Coro. to the Orthogonality Thm. for Chars. of Irreducible Group Reps.

# Corollaries to the Orthogonality Theorem for Characters of Irreducible Group Representations

Recall from The Orthogonality Theorem for Characters of Irreducible Group Representations page that if $G$ is a finite group and $V$, $W$ are representations of $G$ then:

**1.**If $V$ and $W$ are irreducible representations that are not isomorphic then:

\begin{align} \quad \langle \chi_V, \chi_W \rangle = 0 \end{align}

**2.**If $V = W$ is an irreducible representation then:

\begin{align} \quad \langle \chi_V, \chi_V \rangle = 1 \end{align}

We will now look at some corollaries to the above theorem.

Corollary 1: Let $G$ be a finite group and let $W$ be a group representation of $G$. If $W$ has a decomposition $W = \bigoplus_{i=1}^{m} V_k^{\oplus n_k}$ into irreducibles $V_1$, $V_2$, …, $V_m$, and where $n_1$, $n_2$, …, $n_m$ denote the multiplicities of each irreducible, then $n_k = \langle \chi_{W}, \chi_{V_k} \rangle$ for each $1 \leq k \leq m$. |

**Proof:**Let $W = \bigoplus_{i=1}^{m} V_k^{\oplus n_k}$. Then the character of $W$ is given by:

\begin{align} \quad \chi_W = \sum_{i=1}^{m} n_i \chi_{V_i} \end{align}

- Thus for each $1 \leq k \leq n$ we have that:

\begin{align} \quad \langle \chi_W, \chi_{V_k} \rangle &= \left \langle \sum_{i=1}^{m} n_i \chi_{V_i}, \chi_{V_k} \right \rangle \\ &= \sum_{i=1}^{m} n_i \langle \chi_{V_i}, \chi_{V_k} \rangle \\ &= n_k \langle \chi_{V_k} ,\chi_{V_k} \rangle \\ &= n_k \end{align}

Corollary 2: Let $G$ be a finite group and let $V$ and $W$ be representations of $G$. Then $V$ and $W$ are isomorphic representations if and only if the characters $\chi_V$ and $\chi_W$ are the same. |

Corollary 3: Let $G$ be a finite group and let $V$ be a representation of $G$. Then $V$ is irreducible if and only if $\langle \chi_V, \chi_V \rangle = 1$. |

**Proof:**$\Rightarrow$ Suppose that $V$ is irreducible.

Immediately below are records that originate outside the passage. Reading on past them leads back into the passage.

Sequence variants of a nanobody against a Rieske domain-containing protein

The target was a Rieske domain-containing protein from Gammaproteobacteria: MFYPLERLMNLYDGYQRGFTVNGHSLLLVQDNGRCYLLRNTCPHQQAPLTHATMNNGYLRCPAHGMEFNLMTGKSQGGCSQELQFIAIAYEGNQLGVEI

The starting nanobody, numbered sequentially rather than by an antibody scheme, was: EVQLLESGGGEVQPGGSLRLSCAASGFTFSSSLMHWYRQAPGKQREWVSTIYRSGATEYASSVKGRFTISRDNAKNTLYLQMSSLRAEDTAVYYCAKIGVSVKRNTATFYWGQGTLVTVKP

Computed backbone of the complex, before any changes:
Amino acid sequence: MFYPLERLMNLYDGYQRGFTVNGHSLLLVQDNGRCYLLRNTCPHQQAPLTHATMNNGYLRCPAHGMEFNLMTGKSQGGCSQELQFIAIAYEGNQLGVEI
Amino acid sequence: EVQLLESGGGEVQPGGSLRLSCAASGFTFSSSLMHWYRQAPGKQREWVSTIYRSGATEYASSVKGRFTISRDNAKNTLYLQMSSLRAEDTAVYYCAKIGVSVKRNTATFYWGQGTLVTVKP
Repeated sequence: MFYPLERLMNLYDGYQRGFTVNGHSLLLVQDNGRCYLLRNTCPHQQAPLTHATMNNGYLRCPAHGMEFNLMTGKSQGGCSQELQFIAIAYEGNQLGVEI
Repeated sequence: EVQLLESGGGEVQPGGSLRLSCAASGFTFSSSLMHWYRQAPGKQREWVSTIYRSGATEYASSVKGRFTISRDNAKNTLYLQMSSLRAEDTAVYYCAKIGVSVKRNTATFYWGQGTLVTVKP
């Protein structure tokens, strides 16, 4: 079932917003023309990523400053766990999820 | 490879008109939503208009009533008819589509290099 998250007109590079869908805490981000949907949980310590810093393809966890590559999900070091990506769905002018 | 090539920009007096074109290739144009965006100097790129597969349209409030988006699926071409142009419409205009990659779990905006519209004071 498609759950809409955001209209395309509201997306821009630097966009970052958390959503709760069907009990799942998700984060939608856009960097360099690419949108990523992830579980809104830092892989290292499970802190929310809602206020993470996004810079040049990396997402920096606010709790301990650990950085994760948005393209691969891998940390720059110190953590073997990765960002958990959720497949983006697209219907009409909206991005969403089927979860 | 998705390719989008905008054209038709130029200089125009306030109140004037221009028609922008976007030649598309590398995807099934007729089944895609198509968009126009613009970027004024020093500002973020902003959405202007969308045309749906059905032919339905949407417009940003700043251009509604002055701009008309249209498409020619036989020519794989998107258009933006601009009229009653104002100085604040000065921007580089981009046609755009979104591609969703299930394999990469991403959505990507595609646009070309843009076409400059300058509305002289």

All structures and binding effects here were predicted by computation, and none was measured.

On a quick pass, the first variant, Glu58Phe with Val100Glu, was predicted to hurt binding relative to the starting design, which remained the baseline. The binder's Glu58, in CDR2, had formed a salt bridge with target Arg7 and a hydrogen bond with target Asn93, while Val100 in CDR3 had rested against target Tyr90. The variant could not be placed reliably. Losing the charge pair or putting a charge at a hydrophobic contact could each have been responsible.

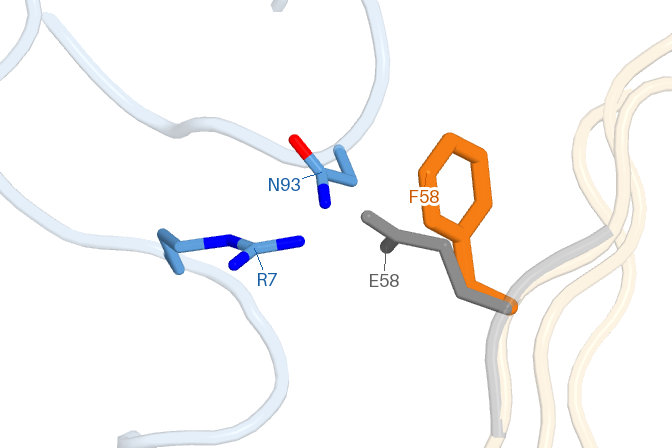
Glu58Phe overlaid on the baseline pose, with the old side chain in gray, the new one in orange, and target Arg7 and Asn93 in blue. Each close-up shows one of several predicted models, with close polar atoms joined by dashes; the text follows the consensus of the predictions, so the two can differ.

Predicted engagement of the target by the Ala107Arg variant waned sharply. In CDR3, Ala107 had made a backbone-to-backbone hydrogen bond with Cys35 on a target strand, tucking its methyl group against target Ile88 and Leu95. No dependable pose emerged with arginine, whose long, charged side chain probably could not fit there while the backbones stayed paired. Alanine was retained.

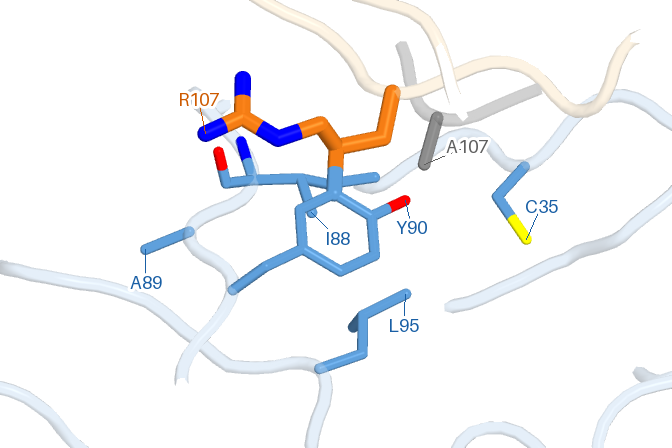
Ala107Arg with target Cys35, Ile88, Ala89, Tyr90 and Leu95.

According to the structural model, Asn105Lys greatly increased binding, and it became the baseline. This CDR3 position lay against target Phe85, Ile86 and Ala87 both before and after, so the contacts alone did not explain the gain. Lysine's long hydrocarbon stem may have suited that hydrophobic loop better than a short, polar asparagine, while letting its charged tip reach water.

Then by the above theorem $\langle \chi_V, \chi_V \rangle = 1$.

- $\Leftarrow$ Suppose that $\langle \chi_V, \chi_V \rangle = 1$. Then write:

\begin{align} \quad \chi_V = \sum_{i=1}^{m} n_i \chi_{V_i} \end{align}

- So:

\begin{align} \quad 1 &= \langle \chi_V, \chi_V \rangle \\ &= \left \langle \sum_{i=1}^{m} n_i \chi_{V_i}, \sum_{i=1}^{m} n_i \chi_{V_i} \right \rangle \\ &= \sum_{i=1}^{m} n_i^2 \langle \chi_{V_i}, \chi_{V_i} \rangle \\ &= \sum_{i=1}^{m} n_i^2 \end{align}

- But each of the $n_i$s are nonnegative integers and thus there exists a $1 \leq k \leq m$ such that $n_k = 1$. So $V = V_k$, that is, $V$ is irreducible. $\blacksquare$